El crítico Gil Comín Gargallo publica el 18 de junio de 1961 una reseña del poemario en el diario católico “El Noticiero”. En ella destaca la “irritante desigualdad social”, como si de un engorroso hormigueo se tratara, que tilda de “anticristiana” y fruto de la “adversidad y la desgracia”. Para el crítico, los “tremendos cinturones” donde se ubican las cuevas de las graveras constituyen el verdadero establo de Belén. Soslaya, claro, pronunciarse sobre responsabilidades que el poeta sin embargo sí señala.

En este sentido, llama la atención la similitud del severo juicio de Ildefonso-Manuel con el que escribiera apenas unos años después Juan Gil-Albert en “Drama patrio”: “Esta religiosidad chocante, convivía con una moral ciudadana, sobre todo en lo económico, de baja factura (…) hombres que hacían rebosar las iglesias y que conducían a la vez sus negocios desaprensivamente.

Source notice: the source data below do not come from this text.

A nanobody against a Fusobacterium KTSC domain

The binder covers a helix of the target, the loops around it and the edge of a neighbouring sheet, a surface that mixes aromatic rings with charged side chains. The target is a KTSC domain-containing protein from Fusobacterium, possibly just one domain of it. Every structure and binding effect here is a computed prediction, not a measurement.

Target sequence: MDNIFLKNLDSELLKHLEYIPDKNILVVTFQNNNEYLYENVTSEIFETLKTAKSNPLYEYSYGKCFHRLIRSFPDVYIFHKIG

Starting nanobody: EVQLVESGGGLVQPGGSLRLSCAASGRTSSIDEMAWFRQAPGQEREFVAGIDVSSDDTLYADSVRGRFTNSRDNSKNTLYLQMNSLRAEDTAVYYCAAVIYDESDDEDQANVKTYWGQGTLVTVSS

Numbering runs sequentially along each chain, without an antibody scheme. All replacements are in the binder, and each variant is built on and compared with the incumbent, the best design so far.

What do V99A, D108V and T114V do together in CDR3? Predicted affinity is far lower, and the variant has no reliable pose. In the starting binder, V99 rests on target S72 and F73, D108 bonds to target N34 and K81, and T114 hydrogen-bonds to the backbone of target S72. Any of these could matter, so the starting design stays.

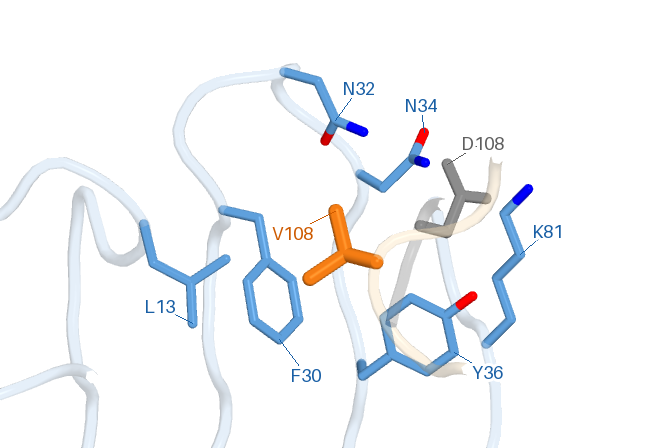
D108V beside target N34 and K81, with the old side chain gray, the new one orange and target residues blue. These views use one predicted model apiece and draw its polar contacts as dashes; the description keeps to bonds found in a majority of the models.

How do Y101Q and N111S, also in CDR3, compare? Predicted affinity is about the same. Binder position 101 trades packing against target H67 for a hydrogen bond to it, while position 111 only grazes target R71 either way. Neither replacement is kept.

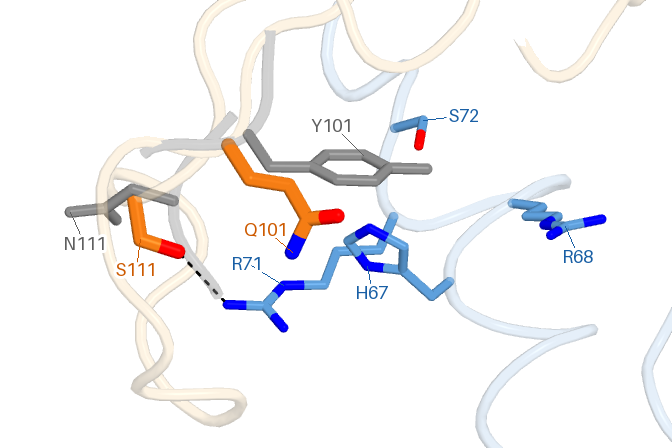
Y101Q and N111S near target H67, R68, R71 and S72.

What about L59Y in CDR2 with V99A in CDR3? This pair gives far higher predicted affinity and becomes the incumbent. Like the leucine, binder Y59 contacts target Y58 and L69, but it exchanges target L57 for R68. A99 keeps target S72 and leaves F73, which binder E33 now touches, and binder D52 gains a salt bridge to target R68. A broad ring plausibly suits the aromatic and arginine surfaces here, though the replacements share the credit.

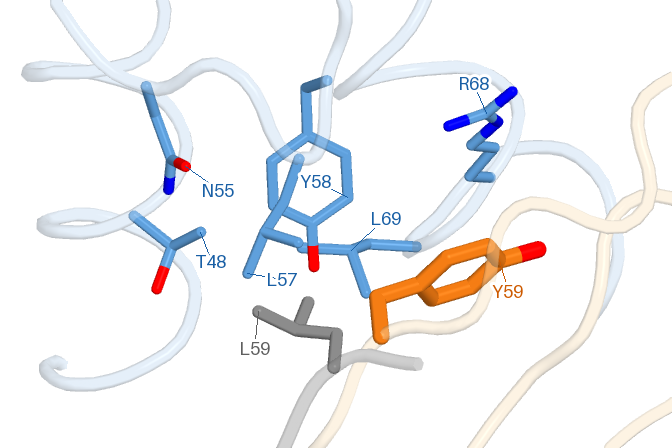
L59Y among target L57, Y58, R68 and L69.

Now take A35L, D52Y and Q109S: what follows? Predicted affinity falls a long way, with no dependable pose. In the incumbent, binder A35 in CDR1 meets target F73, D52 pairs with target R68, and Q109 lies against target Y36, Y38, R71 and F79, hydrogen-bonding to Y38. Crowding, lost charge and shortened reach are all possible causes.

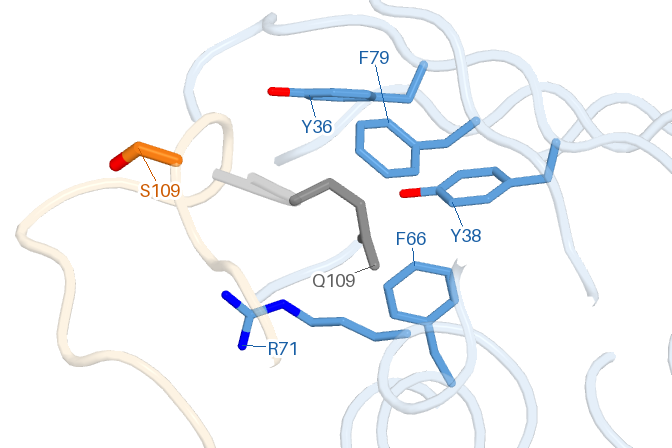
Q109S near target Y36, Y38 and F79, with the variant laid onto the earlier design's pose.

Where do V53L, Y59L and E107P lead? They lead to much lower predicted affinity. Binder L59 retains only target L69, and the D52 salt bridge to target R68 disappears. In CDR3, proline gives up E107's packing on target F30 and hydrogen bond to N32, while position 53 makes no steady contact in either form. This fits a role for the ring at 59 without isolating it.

En 1962 Ildefonso-Manuel, que había sufrido prisión al inicio de la guerra, logra por fin abandonar España.  Un exilio largamente anhelado. Otros poetas quedaron para dar testimonio del país que dejaba.

La misma clase social

Voces en el tramo final de la avenida de San José. Es de noche y podemos imaginar poca luz en las aceras. Son los oscuros años de los 25 Años de Paz. Vienen de merendar, de chatear por las tabernas de San Pablo, de discutir de poesía en cierto café de la calle Requeté Aragonés. Se detienen en el zig-zag que forma la cuesta de Morón. Es la esquina para las despedidas.

Julio Antonio, Guillermo y Raimundo: los Gómez, Gúdel y Salas de los que murmuran en silencio las bibliotecas y recuerda, cada vez menos, la memoria de esta ciudad. Los evoco frente al lavadero de la Balseta lanzando el último vaho de palabras como una señal de humo. Charran de “abstracciones y concreciones”, como recordará años más tarde Guillermo Gúdel. Finalmente se despiden.

Es probable que de regreso a lo cotidiano tras estas parrandas, Raimundo Salas se diera de bruces con los versos de su poema “Los gitanos”:

Iban por la vereda los gitanos (…) / camino de su cueva oscura, de su hoguera apagada, / apenas perceptible, / irreal.

Además de retratar el aspecto misérrimo de aquellos parajes y su contraste con otras edificaciones, Salas da testimonio en su poema la comunión de clase entre payos y gitanos que conviven en la misma zona. La mayor parte de aquellos gitanos asentados en las Graveras trabajaban entonces en la carga y descarga de mercancías en el mercado de Lanuza, por lo que se levantaban a las 4 ó 5 de la mañana:

A su izquierda casas de ladrillo, paraíso / inaccesible para ellos, esperanza / de hombres de tez oscura, pero honrados / productores, peones de albañil, jornaleros del hambre. / Construían con barro y latas viejas su esperanza, su patria, / sus anhelos./ Al barrio lo llamaban el barrio de la Paz.

De regreso a casa, me vienen a la cabeza las últimas estadísticas según las cuales quedan aún en Zaragoza 26 chabolas donde malviven 90 personas. La desigualdad y la pobreza aumentan cada día consecuencia de una crisis que es la naturaleza misma del sistema, de un mundo- como decía el poeta Pasolini- “que quita el pan a los pobres, y a los poetas la paz”.